The __moment of a force__ is the turning effect of a force about some axis or point. It is defined by:

*Moment = force x perpendicular distance from the line of action of force from the pivot Moment = Fx*

The SI unit for the moment of a force is Nm.

The __principle of moments__ states that, when a body is in equilibrium, the net force acting on it is 0 and its net moment is 0. This means that, for an object in rotational equilibrium, the sum of its anticlockwise moments about any pivot is equal to the sum of its clockwise moments about the same point.

A __couple__ is a pair of equal and opposite forces applied to an object which act parallel to one another and along different lines. They make an object spin without translational motion.

The moment of a couple is called a __torque.__ It is defined by the product of one of the forces and the perpendicular separation between the forces.

*Tourque of a couple = Fd*

The __centre of gravity__ of an object coincides with its centre of mass. This is the point through which any externally applied force produces straight-line motion but no rotation; it is the point through which the weight of an object appears to act.
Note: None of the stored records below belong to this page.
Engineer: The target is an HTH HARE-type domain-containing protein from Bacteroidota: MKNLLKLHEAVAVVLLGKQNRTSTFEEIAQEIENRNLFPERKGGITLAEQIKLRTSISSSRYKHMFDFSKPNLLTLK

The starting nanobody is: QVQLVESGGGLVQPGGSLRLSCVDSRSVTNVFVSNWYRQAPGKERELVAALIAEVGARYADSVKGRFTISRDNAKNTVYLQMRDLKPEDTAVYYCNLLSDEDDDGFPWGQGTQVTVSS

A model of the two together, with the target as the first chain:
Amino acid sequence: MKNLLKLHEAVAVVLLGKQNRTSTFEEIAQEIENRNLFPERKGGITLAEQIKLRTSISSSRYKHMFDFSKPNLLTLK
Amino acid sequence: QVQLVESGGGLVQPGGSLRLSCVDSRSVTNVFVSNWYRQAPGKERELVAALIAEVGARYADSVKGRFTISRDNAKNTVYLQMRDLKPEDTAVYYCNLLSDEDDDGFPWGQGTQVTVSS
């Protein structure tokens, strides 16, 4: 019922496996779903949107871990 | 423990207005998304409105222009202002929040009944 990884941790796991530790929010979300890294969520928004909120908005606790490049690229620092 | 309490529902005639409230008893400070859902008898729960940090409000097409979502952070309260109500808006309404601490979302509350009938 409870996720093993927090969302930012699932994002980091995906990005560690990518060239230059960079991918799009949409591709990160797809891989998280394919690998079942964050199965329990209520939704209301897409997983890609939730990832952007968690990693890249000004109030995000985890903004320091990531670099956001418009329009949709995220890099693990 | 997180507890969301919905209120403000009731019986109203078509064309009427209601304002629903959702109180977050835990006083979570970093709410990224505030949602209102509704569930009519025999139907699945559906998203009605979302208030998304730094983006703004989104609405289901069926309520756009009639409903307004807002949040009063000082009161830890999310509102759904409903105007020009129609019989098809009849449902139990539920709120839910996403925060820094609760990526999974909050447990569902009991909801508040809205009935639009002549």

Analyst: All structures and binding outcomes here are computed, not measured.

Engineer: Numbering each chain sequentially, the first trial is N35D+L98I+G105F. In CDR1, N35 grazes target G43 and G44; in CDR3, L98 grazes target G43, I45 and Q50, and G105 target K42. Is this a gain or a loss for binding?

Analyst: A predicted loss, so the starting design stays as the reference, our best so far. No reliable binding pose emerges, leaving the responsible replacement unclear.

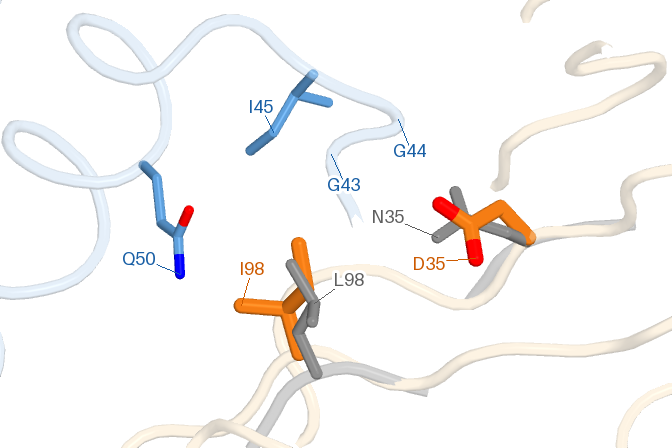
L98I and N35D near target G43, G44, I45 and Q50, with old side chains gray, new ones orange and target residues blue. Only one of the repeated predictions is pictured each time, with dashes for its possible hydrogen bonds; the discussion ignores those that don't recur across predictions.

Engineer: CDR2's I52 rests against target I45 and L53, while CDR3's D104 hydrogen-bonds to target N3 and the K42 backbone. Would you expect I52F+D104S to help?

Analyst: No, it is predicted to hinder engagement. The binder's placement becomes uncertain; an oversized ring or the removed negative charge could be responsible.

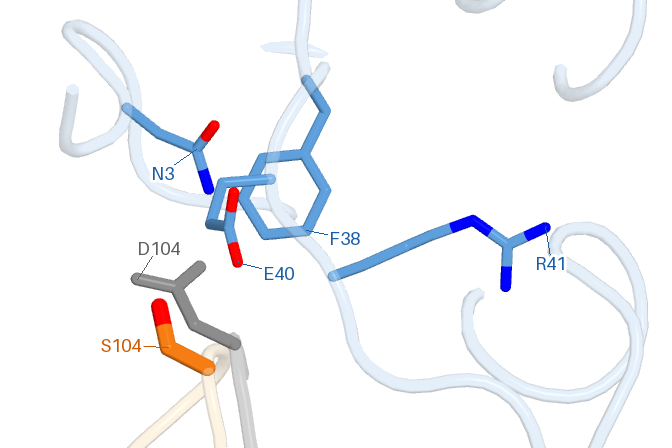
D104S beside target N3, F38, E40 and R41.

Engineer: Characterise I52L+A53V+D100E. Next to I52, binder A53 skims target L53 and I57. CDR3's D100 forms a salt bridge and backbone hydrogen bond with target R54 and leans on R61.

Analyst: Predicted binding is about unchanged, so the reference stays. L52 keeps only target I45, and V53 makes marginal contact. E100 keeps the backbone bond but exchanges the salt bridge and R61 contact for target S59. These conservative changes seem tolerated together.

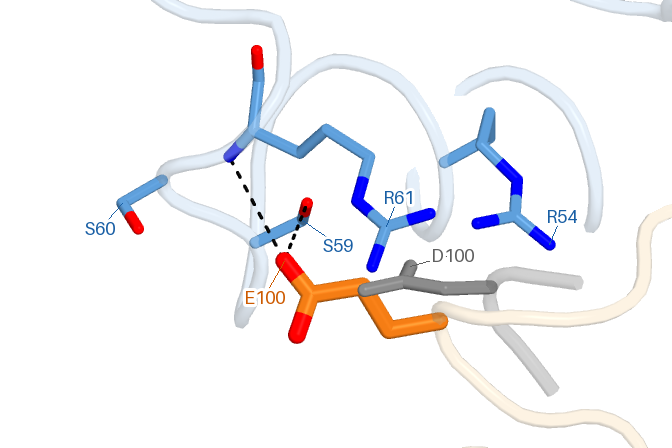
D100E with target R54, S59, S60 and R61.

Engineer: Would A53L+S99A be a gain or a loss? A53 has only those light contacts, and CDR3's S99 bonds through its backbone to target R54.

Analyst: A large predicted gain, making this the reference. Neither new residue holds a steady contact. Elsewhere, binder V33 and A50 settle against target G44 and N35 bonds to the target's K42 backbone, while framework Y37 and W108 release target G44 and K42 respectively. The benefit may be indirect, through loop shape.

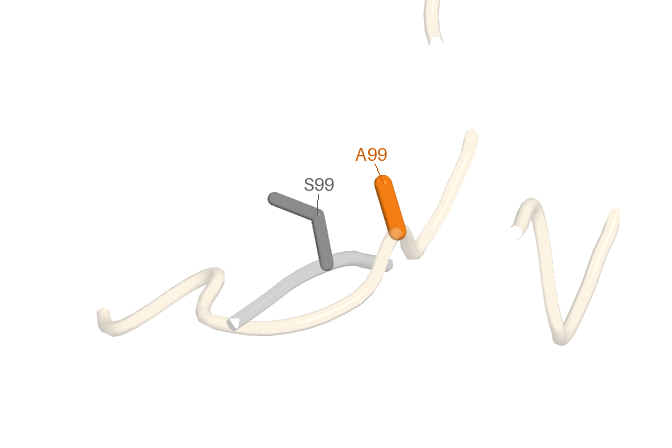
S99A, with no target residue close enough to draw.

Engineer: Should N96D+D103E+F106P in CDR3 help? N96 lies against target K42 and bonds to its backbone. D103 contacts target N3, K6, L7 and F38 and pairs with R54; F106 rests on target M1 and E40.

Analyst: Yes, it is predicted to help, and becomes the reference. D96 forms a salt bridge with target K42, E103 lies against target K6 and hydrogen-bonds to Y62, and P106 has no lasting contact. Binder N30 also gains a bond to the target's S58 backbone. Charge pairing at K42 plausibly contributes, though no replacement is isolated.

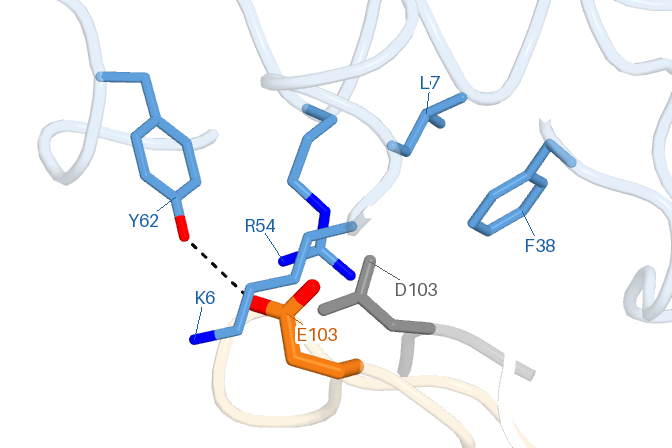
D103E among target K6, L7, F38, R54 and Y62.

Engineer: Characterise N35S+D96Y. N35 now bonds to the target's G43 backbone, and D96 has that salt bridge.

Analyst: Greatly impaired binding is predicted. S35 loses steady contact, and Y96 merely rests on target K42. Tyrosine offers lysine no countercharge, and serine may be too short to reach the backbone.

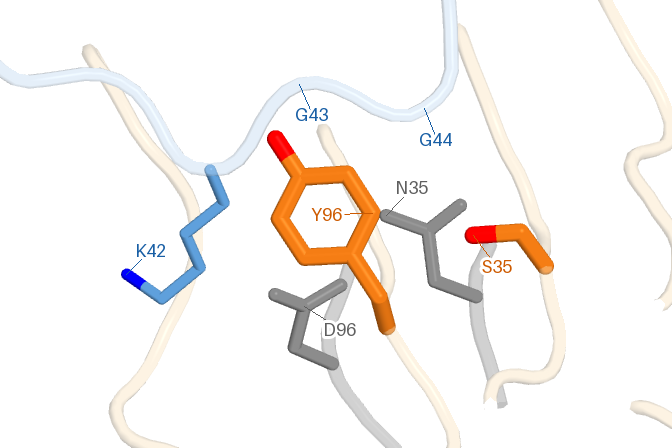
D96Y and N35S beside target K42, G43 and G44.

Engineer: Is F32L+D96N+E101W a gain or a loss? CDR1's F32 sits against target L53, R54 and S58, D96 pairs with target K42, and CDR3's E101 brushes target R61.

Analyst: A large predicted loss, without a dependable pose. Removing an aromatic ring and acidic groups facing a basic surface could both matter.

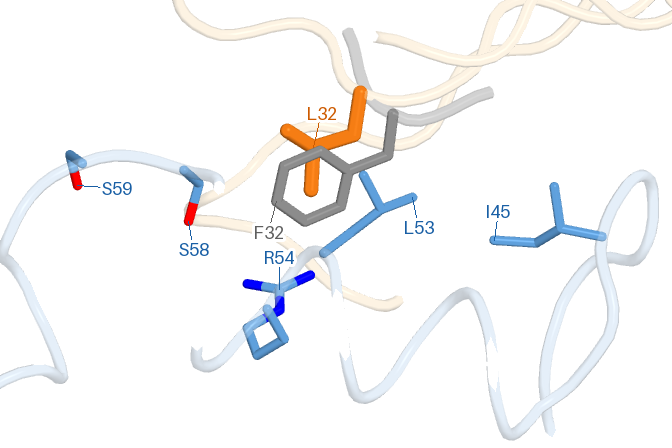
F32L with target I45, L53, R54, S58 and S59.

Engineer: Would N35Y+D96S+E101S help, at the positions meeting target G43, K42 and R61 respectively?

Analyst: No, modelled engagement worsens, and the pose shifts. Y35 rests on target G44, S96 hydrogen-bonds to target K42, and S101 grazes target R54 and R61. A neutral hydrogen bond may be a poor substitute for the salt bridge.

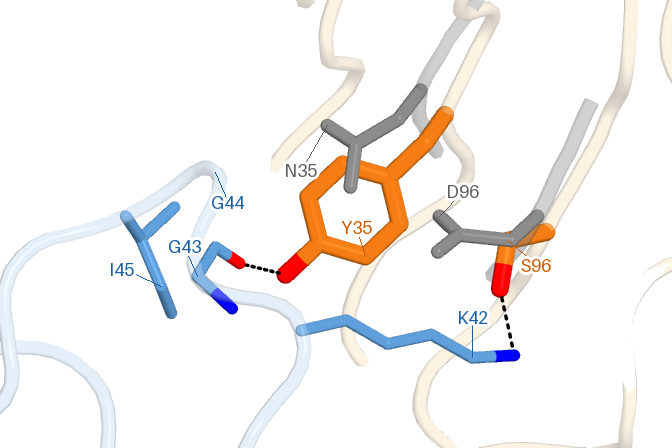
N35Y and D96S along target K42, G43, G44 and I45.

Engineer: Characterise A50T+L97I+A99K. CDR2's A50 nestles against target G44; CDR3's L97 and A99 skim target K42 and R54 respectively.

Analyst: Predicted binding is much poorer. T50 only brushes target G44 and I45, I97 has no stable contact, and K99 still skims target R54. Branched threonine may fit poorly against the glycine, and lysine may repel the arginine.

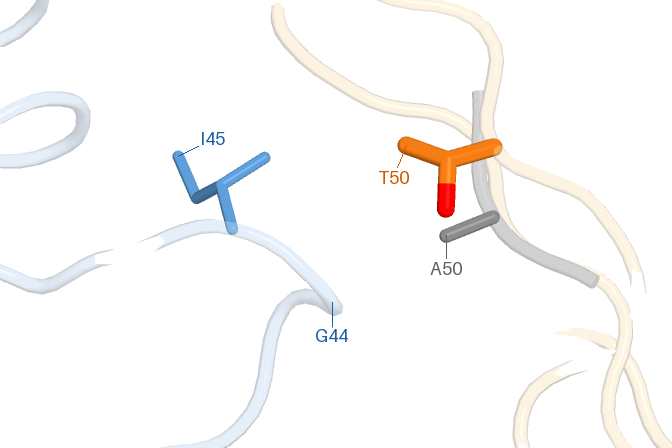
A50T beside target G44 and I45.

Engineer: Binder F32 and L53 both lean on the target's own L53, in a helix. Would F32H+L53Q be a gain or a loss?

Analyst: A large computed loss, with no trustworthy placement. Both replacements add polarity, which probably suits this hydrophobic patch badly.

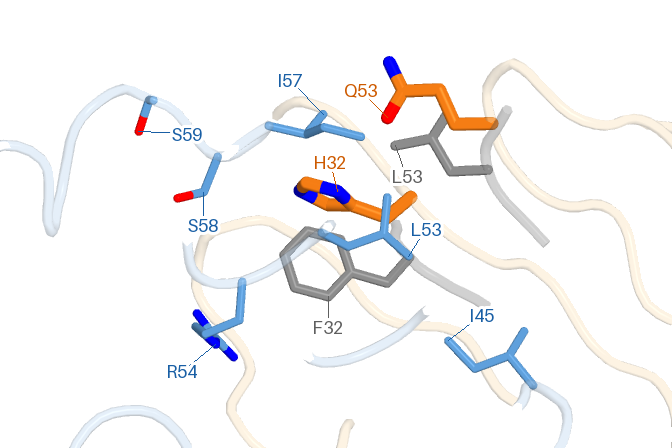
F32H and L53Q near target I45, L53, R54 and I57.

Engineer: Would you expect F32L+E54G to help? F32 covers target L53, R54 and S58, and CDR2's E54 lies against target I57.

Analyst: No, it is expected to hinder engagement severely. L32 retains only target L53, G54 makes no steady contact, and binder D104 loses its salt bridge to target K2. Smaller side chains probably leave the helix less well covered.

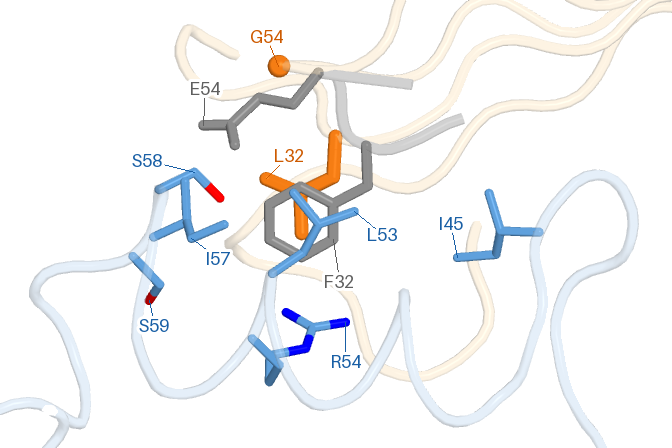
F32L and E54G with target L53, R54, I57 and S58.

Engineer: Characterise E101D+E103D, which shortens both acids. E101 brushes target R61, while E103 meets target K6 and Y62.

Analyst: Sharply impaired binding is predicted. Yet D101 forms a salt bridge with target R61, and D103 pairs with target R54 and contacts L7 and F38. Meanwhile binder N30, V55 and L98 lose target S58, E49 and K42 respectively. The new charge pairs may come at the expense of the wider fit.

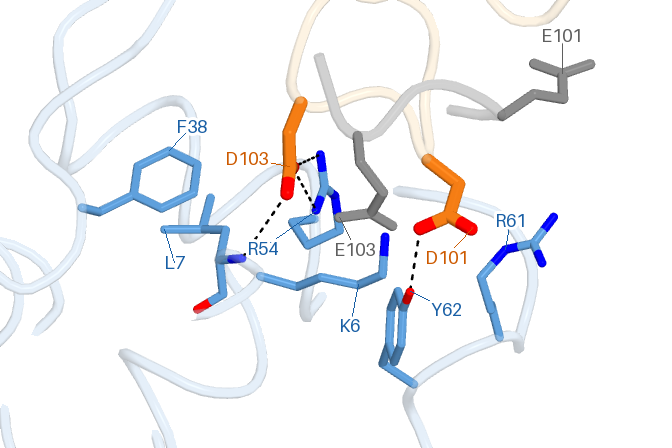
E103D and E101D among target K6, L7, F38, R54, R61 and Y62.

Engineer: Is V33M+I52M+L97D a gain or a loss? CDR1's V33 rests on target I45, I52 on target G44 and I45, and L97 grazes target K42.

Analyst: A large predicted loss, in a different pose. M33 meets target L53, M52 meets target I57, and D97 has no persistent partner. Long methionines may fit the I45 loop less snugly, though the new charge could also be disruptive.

A freely suspended object will come to rest with its centre of gravity vertically below the point of suspension. A plumb line can hence be used to draw multiple lines upon which the centre of gravity always lies: the plumb line will always pass through the centre of gravity of the object (vertically below the point of suspension), so drawing in the lines delineated by multiple plumb lines when the card is suspended from different points gives a point of intersection demarcating where the centre of gravity is.

Three __coplanar forces__ are in equilibrium when a __triangle of forces__ representing them is closed. If drawing three end-to-end arrows (one for each force) gives a closed triangle, then there is no resultant force so the object is in equilibrium.